### What this task involves
Please reproduce the data below exactly, from the first line through the line containing "Folding the sequences", and leave every later line out.

### Data section
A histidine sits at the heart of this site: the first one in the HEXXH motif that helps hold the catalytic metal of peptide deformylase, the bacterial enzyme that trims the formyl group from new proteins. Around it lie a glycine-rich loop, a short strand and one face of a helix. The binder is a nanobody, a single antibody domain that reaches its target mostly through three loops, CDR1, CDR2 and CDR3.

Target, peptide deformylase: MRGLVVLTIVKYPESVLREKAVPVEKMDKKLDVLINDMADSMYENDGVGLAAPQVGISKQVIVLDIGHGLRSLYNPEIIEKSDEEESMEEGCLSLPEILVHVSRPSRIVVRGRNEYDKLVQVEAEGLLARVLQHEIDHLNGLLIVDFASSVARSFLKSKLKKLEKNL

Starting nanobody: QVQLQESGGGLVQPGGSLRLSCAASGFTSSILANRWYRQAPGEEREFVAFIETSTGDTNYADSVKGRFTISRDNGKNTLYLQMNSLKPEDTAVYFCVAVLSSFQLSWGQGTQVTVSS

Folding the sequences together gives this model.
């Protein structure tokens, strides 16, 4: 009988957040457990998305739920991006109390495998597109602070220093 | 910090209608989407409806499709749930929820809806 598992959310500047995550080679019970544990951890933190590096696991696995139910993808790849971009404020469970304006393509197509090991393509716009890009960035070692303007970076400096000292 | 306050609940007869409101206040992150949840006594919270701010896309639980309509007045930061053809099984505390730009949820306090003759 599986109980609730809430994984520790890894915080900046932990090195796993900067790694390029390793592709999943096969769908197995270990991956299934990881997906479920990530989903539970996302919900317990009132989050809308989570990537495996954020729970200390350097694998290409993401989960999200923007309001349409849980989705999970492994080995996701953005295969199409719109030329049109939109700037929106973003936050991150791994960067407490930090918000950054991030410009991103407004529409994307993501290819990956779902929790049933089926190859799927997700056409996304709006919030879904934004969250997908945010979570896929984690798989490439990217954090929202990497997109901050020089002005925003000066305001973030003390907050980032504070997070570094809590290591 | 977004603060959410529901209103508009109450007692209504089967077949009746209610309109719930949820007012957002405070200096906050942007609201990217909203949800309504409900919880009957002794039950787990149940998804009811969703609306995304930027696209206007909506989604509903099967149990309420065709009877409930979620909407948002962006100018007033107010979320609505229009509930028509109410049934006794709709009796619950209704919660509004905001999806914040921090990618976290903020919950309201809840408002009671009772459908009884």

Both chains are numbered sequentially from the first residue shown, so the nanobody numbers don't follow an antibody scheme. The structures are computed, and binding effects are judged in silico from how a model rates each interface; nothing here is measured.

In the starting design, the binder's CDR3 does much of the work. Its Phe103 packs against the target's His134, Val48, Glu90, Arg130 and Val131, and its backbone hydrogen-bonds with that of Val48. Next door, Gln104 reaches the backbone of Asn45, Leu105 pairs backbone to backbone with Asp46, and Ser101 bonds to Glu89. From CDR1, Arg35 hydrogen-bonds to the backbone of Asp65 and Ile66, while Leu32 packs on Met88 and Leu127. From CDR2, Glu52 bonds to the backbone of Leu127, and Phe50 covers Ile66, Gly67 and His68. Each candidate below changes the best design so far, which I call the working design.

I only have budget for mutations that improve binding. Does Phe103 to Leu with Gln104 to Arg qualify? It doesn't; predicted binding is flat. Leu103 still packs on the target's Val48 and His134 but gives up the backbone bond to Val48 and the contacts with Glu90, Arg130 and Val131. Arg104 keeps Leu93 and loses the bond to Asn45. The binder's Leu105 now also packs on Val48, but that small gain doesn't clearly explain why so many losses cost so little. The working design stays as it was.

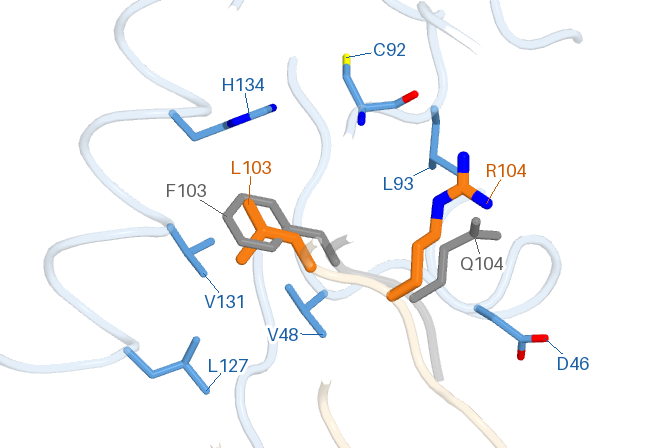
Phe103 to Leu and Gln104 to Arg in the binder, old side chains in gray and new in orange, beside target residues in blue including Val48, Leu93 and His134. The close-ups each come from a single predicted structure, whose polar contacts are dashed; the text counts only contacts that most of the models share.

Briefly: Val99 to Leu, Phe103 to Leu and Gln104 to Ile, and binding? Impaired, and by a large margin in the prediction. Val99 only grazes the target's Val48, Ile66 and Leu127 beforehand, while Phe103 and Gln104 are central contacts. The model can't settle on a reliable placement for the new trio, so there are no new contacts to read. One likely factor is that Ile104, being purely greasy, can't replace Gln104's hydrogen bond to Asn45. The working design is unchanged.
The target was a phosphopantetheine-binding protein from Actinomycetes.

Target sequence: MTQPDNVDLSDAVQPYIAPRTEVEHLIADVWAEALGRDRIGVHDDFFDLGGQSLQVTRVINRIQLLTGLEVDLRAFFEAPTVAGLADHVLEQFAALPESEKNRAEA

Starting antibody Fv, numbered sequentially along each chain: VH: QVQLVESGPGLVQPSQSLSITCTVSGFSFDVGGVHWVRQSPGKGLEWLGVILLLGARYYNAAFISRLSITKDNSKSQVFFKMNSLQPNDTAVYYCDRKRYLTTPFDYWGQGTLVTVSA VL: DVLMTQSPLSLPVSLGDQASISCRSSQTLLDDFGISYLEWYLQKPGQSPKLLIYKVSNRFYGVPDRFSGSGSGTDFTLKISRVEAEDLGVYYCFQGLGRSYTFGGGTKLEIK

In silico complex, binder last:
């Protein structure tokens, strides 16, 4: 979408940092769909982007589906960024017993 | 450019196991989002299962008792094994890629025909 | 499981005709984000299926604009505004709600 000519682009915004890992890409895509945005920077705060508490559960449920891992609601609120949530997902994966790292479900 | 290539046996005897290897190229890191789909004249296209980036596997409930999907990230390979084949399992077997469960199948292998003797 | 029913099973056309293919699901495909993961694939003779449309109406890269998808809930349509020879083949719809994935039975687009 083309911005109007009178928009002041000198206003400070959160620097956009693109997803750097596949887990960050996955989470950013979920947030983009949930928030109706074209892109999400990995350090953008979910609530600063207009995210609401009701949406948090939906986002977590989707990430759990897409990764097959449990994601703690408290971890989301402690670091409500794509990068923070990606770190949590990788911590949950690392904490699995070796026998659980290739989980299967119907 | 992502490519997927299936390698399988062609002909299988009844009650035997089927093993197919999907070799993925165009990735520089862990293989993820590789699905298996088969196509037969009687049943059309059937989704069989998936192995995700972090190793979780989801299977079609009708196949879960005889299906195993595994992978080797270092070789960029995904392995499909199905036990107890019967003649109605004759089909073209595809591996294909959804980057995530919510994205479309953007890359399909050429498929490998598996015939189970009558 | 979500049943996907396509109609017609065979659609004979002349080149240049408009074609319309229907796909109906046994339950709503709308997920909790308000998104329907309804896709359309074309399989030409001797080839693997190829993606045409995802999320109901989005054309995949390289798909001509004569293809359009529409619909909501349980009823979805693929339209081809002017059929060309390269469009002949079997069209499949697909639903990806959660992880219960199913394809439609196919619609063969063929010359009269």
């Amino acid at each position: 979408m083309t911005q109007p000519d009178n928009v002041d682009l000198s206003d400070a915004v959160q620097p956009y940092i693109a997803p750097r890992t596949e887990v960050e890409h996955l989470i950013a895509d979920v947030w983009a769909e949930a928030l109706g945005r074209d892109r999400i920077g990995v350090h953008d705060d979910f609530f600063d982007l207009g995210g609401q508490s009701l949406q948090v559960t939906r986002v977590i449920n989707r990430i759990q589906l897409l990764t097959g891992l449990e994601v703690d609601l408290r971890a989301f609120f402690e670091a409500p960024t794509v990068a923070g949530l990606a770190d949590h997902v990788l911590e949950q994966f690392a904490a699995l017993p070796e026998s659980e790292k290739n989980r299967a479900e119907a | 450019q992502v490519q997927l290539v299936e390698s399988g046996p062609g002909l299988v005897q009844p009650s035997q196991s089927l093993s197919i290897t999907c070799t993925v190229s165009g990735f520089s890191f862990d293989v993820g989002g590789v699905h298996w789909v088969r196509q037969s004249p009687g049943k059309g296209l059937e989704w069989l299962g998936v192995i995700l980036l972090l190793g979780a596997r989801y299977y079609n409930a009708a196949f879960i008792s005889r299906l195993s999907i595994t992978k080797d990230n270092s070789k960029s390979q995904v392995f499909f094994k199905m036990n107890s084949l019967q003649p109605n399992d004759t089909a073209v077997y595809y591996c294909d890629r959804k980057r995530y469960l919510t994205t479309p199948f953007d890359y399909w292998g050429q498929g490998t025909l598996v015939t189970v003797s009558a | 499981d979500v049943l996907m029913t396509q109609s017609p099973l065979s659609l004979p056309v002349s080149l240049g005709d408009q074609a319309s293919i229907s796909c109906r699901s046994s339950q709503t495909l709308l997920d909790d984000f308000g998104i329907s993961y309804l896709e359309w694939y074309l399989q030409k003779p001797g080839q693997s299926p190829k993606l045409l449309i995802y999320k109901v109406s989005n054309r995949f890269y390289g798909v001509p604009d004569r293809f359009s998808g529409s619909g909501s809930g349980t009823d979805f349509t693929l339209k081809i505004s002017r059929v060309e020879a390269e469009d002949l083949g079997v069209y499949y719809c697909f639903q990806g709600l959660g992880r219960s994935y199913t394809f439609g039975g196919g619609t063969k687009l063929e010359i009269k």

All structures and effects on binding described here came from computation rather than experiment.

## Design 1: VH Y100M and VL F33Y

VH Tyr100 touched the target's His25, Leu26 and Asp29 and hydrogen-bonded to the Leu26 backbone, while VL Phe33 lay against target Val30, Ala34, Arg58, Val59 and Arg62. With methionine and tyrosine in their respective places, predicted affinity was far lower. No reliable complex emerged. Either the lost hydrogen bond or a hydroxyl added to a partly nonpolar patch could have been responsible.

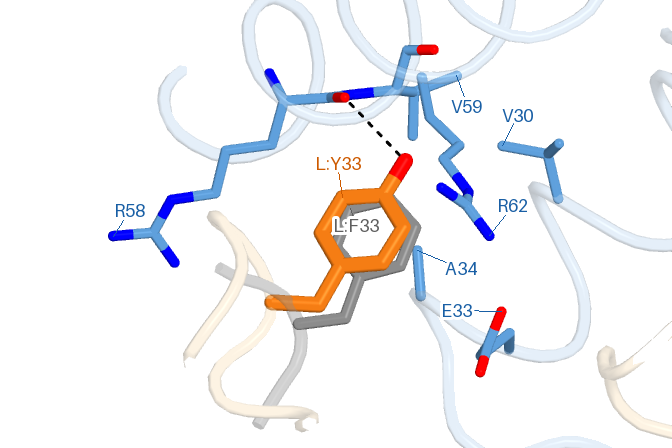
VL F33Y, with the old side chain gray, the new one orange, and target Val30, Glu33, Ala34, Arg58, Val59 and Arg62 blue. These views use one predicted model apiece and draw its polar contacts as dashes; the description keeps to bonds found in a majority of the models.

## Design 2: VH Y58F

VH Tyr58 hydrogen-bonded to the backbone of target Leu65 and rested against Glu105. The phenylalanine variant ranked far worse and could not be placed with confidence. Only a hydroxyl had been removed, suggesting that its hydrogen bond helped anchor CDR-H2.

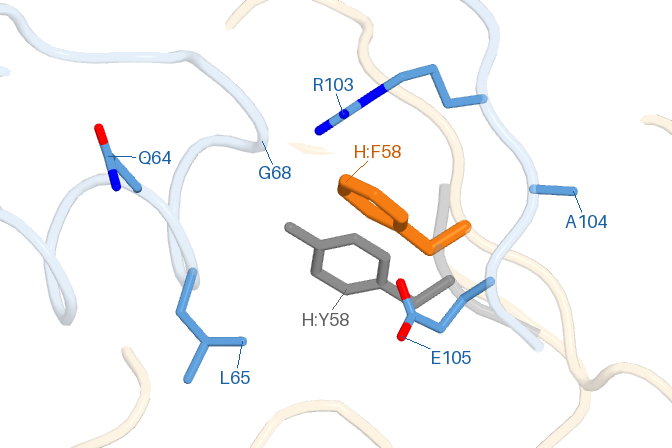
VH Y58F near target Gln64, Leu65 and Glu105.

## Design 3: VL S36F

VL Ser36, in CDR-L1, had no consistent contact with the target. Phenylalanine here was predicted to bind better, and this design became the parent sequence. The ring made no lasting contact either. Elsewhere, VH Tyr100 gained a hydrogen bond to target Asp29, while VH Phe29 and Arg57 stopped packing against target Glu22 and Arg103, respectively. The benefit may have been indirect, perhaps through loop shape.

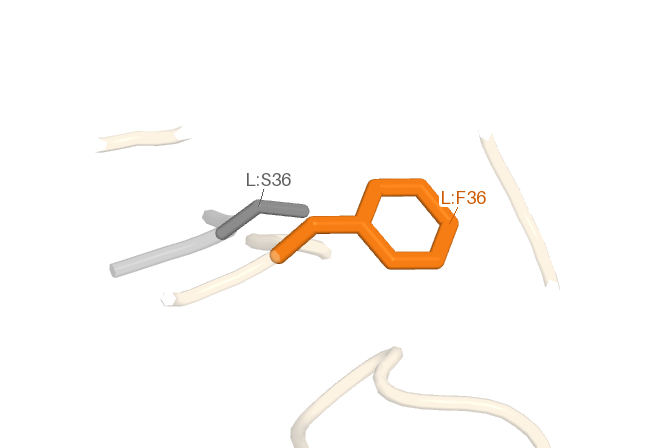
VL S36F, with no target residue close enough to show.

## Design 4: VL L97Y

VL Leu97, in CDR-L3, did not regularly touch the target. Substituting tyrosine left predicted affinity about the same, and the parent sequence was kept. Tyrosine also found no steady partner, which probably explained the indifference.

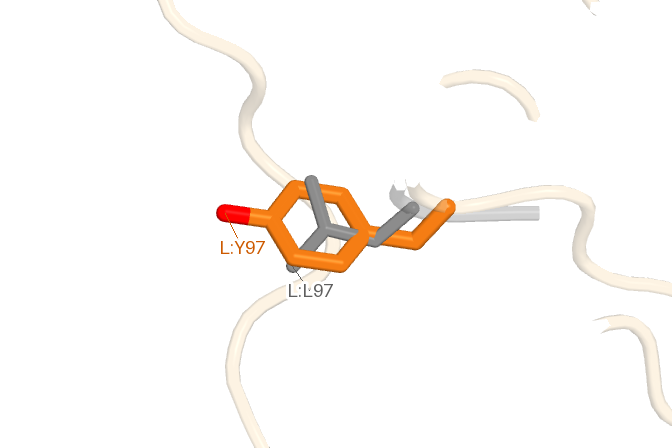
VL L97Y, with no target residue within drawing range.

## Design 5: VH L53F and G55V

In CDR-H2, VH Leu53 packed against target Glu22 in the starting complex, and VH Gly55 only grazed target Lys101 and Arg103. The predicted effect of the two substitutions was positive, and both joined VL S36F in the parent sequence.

### Output of the exercise
A histidine sits at the heart of this site: the first one in the HEXXH motif that helps hold the catalytic metal of peptide deformylase, the bacterial enzyme that trims the formyl group from new proteins. Around it lie a glycine-rich loop, a short strand and one face of a helix. The binder is a nanobody, a single antibody domain that reaches its target mostly through three loops, CDR1, CDR2 and CDR3.

Target, peptide deformylase: MRGLVVLTIVKYPESVLREKAVPVEKMDKKLDVLINDMADSMYENDGVGLAAPQVGISKQVIVLDIGHGLRSLYNPEIIEKSDEEESMEEGCLSLPEILVHVSRPSRIVVRGRNEYDKLVQVEAEGLLARVLQHEIDHLNGLLIVDFASSVARSFLKSKLKKLEKNL

Starting nanobody: QVQLQESGGGLVQPGGSLRLSCAASGFTSSILANRWYRQAPGEEREFVAFIETSTGDTNYADSVKGRFTISRDNGKNTLYLQMNSLKPEDTAVYFCVAVLSSFQLSWGQGTQVTVSS

Folding the sequences together gives this model.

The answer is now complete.